La parola all’Anac: anticorruzione  o  regolamentazione del settore?

“La migliore legge anticorruzione è la  nuova legge sugli appalti”: questo ci dice Michele CorradinoConsigliere di Stato e Commissario ANAC – , “..che chiede innanzitutto  una semplificazione della procedura burocratica: qui c’è la vera normativa anticorruzione, qui c’è la sfida delle sfide”.

Un nuovo modo di essere PA, un nuovo modo di essere imprese

Le direttive comunitarie sugli appalti pubblici impongono un nuovo modo di essere delle PA a cui  noi non siamo abituati, ma anche e soprattutto un nuovo modo di essere delle imprese. Ad introdurre il cambiamento, sono in particolare tre norme, contenute nelle nuove direttive comunitarie sugli appalti pubblici:

1)  il parternariato per l’innovazione (articolo 31) che prevede  la possibilità per le PA, di  interloquire con gli imprenditori quando non trovano  un prodotto sul mercato per svilupparlo insieme e poi, successivamente, metterlo a gara.

2) le procedure competitive con negoziazione (articolo 29), che prevedono che le imprese costruiscano l’offerta insieme con l’amministrazione. Si tratta quindi di un appalto sartoriale, ritagliato su misura per l’amministrazione. Le offerte, successivamente, vengono messe a gare.

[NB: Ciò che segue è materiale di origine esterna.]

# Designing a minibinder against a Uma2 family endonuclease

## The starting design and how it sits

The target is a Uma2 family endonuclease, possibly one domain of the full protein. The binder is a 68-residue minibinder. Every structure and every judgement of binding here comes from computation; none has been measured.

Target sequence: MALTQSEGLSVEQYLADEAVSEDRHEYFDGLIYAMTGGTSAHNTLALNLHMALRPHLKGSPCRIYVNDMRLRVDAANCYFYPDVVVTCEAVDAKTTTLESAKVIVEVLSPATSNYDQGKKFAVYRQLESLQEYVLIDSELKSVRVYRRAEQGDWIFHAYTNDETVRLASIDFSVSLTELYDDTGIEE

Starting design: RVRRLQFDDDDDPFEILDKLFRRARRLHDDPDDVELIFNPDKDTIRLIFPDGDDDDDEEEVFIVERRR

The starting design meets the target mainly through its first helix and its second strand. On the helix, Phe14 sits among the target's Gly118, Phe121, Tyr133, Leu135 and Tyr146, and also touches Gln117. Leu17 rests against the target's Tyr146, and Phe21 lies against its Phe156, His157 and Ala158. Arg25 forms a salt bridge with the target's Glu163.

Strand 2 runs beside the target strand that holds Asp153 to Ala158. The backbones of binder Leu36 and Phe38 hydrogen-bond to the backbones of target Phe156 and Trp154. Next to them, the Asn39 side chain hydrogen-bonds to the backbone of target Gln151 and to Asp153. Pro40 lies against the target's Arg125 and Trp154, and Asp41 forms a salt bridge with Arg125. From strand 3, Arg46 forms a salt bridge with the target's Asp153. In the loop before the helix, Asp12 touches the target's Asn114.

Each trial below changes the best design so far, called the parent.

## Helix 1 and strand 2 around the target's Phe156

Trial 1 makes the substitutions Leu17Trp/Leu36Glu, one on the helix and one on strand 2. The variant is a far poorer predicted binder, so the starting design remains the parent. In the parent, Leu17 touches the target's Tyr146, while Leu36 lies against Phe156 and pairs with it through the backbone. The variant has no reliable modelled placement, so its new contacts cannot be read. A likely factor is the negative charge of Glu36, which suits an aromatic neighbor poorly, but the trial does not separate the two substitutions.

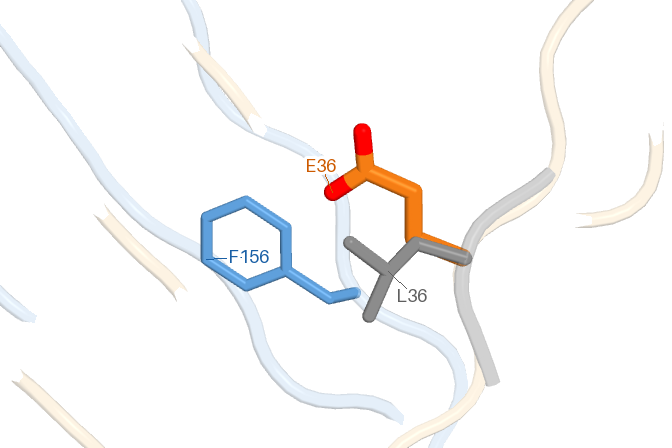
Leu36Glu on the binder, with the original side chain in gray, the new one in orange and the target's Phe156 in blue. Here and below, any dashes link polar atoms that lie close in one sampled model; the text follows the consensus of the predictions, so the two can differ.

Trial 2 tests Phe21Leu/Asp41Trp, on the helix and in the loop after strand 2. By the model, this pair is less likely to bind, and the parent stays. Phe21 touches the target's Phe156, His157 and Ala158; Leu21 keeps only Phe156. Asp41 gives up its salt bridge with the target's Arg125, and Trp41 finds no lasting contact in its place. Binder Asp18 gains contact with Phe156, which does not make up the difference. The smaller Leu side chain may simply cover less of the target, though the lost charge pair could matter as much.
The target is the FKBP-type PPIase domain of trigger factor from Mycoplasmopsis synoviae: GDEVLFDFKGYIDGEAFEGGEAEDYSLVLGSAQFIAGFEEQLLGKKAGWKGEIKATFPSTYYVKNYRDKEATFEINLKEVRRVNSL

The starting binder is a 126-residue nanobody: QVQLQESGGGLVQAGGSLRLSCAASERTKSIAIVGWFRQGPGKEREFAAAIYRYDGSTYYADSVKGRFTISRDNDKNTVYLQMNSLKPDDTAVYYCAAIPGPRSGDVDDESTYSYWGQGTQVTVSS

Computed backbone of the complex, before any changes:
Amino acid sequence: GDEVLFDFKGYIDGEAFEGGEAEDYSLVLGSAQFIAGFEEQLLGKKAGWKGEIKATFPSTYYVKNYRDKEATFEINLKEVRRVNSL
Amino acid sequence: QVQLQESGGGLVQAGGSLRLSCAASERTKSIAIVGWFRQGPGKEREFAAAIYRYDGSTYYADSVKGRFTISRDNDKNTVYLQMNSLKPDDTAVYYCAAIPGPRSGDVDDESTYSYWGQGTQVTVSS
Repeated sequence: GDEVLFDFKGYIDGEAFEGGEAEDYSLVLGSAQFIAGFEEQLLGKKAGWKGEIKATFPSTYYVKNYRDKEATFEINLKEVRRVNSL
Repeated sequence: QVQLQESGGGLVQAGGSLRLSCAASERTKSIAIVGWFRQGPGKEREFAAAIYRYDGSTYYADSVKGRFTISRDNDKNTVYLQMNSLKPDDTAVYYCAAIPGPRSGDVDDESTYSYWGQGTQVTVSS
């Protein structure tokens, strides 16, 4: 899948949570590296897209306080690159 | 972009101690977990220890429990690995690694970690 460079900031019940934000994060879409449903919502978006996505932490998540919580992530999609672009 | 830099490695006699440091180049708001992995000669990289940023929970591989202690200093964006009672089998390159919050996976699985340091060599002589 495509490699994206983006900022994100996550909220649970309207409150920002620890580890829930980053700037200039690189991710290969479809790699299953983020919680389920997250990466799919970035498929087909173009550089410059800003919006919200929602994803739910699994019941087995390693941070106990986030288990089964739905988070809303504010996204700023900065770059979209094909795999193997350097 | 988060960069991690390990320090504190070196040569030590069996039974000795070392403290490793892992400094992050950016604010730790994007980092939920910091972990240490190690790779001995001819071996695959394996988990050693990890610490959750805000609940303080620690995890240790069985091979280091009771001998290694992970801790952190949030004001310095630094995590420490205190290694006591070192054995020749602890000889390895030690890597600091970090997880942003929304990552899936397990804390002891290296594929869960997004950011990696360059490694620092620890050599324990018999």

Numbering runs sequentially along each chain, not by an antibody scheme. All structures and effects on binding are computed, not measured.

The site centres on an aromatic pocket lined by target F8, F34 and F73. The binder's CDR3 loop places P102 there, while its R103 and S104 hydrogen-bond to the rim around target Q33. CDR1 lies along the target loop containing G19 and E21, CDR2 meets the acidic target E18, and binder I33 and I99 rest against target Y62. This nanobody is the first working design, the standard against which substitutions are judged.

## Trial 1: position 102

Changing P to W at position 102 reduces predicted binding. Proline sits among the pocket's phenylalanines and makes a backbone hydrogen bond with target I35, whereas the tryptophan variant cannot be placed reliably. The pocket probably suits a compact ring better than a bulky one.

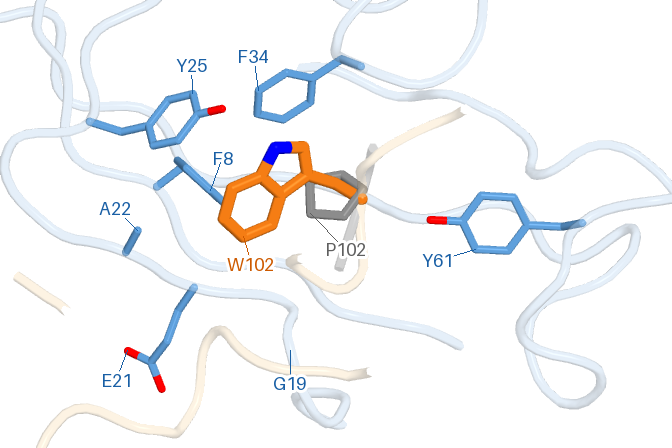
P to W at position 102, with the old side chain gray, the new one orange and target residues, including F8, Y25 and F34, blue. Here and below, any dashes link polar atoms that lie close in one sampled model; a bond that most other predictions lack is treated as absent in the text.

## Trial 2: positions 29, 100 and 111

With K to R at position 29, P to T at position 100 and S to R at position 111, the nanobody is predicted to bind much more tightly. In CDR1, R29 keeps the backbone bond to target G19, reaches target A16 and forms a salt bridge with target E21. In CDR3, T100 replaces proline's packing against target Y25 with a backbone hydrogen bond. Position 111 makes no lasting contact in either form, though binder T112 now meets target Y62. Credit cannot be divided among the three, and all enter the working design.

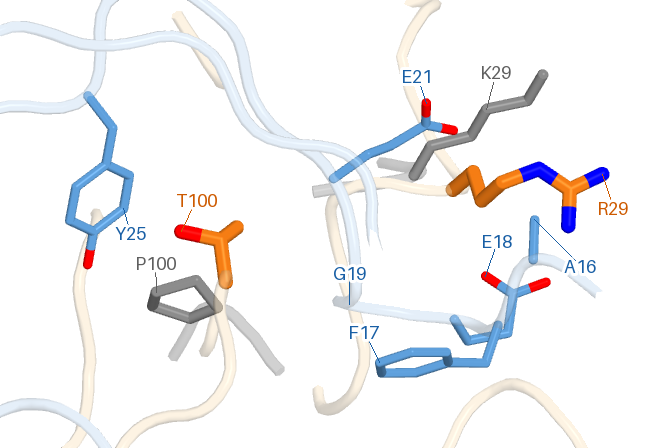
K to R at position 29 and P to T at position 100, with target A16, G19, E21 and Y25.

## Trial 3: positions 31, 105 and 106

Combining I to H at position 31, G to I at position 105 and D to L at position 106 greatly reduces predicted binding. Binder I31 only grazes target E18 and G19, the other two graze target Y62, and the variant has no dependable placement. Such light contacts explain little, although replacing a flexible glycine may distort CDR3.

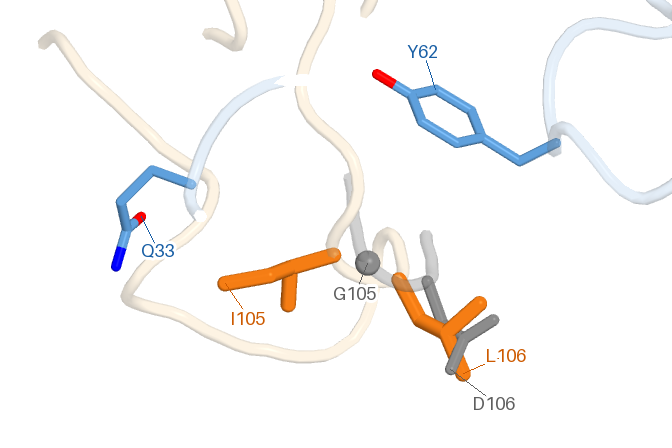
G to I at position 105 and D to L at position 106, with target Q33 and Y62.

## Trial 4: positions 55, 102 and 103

3) consultazioni preliminari di mercato (articolo 40), grazie alle quali saranno ammissibili i contatti preliminari tra le imprese e la P.A. La PA, per dirlo in parole semplici, prima di fare un bando di gara  fa” un giro di negozi e chiede”, cioè si ‘esplora’  il mercato per comprenderlo meglio.

 

 

La svolta culturale è necessaria

Le nuove direttive comunitarie, in conclusione, impongono una politica degli appalti e non più degli appalti per la (al servizio della) politica.
Conclude Corradino dicendo “…mercato e legalità stanno insieme non sono contrapposti. La verità è che abbiamo bisogno di una svolta culturale. Finché abbiamo una classe dirigente che non capisce il disvalore e l’illecito del fatto, sembra normale aggirare gli ostacoli burocratici e non è possibile avere la svolta. Tutti dobbiamo comprendere che la corruzione uccide il merito e non garantisce un futuro migliore ai nostri figli. È perciò importante continuare a parlare e convegni come questo sono essenziali per ottenere questa svolta”.

 

Il Tiranno di Siracusa e la sua suddita e fedele vecchietta, potrebbero a questo punto aver trovato una risposta alle loro domande. A suggerirla è Luca Telese, che in chiusura si appella al ‘paradigma della prevalenza del cretino’, facendo riferimento alle Leggi della stupidità umana di Carlo Cipolla, Professore Emerito di Storia Economica a Berkeley:

“In qualunque forma gerarchica, il cretino tende a prevalere.  Alla seconda generazione il cretino deve scegliere il suo erede e ne sceglie  uno più cretino di lui; alla terza generazione, il cretino di seconda, che deve evolversi, cerca un cretino apologo al cubo e invece, perché cretino, sceglie uno intelligente e la clessidra si rigira”.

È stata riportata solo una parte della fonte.